Earthseed series (Parable of the Sower and Parable of the Talents), by Octavia Butler (1993-1998). These two novels, groundbreaking early YA dystopias, feature a young woman who journeys in a disintegrating, overheating world to spread the message of a new religion in the face of relentless change. Unique in its own time and even more relevant today.
“The New Atlantis,” by Ursula K. Le Guin (1975). This novella imagines a future America in which the combined forces of government control and corporate ownership have made art, knowledge, nature, and meaningful work all equally obsolete– or at least driven them into hiding. As the sea begins to invade the decaying continents of the old world, a new world may be arising from its depths.
If you’re interested in post-apocalyptic visions, you may like Earth Abides by George Stewart (1949). Though its initiating apocalypse is a pandemic, rather than climate change, its central focus is the reciprocal relationship between people and their world, and how each changes the other. After the majority of people are gone, how does the earth change? And how do those changes, in turn, change the people who are left? As technological knowledge fades, the story explores whether we might ultimately be happier and wiser to let much of civilization go.
Climate Fiction in Film
How to Blow Up A Pipeline (2023), by Daniel Goldhaber. This fictional film, working in the heist thriller genre, imagines how an intrepid crew might directly attack fossil fuel infrastructure in order to interrupt climate change. Even more powerful, however, is its thoughtful and sympathetic portrayal of the various environmental and personal reasons why each member of this crew chooses to take this desperate action.
Extrapolations (2023), by Scott Z. Burns and Dorothy Fortenberry. This series extends 30 years in the future to imagine how people’s everyday lives (or more specifically, the lives of multiracial, upper-middle-class Americans) might be affected by climate change, forcing its audience to consider “What would I do?” Each episode can essentially stand alone. The message is fatalistic and offers little hope for solutions; the emphasis rather is on the frightening future that awaits us, and how selfish we might allow ourselves to be along the way.

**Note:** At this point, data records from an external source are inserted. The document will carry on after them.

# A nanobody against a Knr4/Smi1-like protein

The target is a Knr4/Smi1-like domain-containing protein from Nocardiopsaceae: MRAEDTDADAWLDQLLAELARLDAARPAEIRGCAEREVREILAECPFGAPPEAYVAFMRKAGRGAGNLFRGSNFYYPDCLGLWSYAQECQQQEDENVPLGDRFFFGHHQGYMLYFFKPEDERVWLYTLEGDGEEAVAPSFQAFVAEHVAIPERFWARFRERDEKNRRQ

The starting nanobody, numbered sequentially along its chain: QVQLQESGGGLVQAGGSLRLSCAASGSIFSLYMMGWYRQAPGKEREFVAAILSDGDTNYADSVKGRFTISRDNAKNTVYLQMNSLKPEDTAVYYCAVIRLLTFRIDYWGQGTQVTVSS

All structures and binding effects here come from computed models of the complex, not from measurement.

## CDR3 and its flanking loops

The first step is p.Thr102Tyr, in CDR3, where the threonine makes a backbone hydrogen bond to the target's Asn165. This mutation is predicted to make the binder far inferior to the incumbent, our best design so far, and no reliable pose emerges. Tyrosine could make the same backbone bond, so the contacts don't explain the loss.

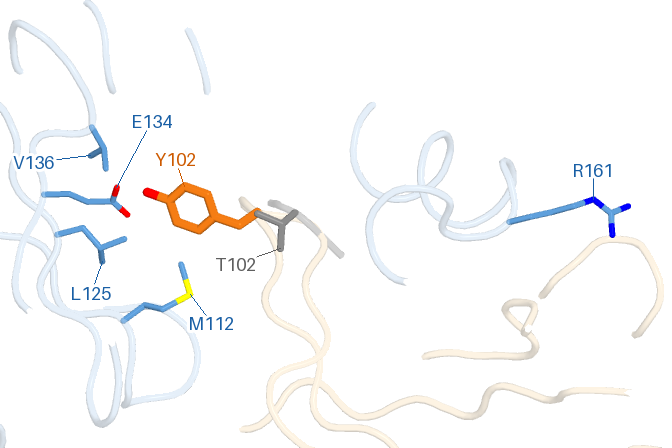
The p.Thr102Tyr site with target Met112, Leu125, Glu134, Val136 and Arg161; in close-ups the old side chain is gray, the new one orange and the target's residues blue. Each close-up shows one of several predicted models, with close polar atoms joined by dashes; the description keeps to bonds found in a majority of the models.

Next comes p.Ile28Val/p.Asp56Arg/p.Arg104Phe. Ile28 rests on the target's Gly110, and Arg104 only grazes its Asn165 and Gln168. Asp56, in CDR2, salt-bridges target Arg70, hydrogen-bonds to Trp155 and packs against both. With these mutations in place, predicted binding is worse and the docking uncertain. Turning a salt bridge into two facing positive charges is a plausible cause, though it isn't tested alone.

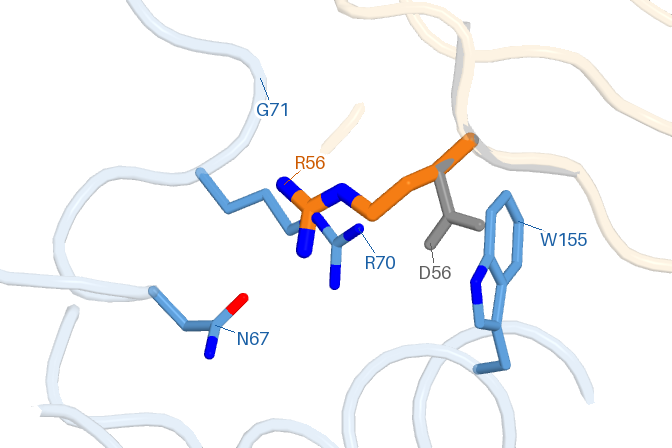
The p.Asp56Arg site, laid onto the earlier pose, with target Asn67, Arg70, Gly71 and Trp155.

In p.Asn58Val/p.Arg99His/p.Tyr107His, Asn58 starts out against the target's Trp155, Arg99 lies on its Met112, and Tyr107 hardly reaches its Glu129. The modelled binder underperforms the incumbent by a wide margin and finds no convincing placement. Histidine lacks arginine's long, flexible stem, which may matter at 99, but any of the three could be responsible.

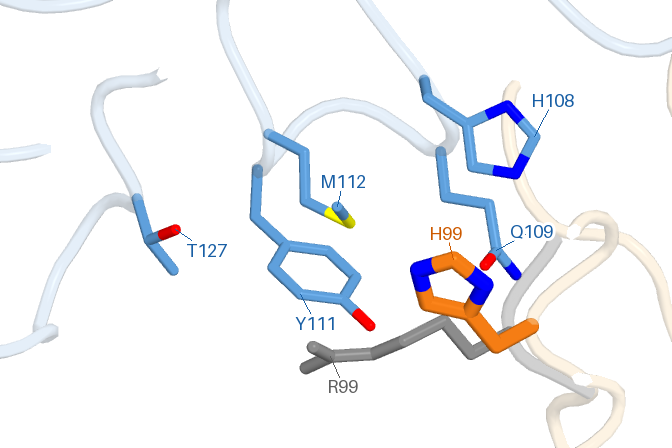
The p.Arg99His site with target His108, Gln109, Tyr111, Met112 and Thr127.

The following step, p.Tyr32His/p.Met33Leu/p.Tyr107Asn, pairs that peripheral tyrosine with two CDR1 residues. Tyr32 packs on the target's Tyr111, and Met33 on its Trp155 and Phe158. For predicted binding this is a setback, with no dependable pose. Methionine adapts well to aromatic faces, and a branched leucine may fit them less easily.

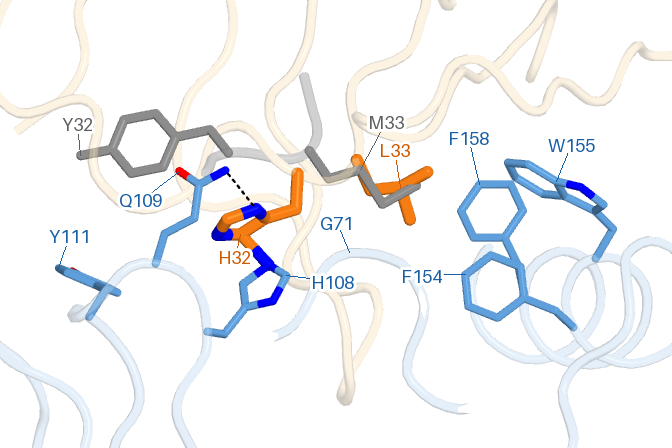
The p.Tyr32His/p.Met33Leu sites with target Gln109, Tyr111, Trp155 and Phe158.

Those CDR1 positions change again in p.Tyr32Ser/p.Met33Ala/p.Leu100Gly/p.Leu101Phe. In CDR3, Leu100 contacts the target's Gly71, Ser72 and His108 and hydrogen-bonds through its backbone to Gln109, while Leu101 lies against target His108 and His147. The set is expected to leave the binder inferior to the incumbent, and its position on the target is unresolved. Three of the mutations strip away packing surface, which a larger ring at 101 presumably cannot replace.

Don’t Look Up (2021), by Adam McKay. This satirical film starts with the classic disaster movie trope of an asteroid hitting the earth, but removes all the triumphant heroism or unified patriotic fervor. Instead, we get denial, misinformation, and capitalist shortsightedness, epitomized in one character’s line to her anxious daughter, “Your father and I are for the jobs the comet will provide.” Even in a situation far more immediate and easier to stop than climate change, society is paralyzed. There is no miracle solution offered here, only a relentless diagnosis of the political and social inertia of our decadent and distracted culture.
First Reformed (2017), by Paul Schrader. This film represents in a beautifully personal and dramatic way the spiritual crisis of a man coming to terms with ecological destruction. The protagonist, an alcoholic pastor, becomes radicalized when he realizes that his church is supported by fossil fuel money. His response to this information places him in the space between madman and prophet.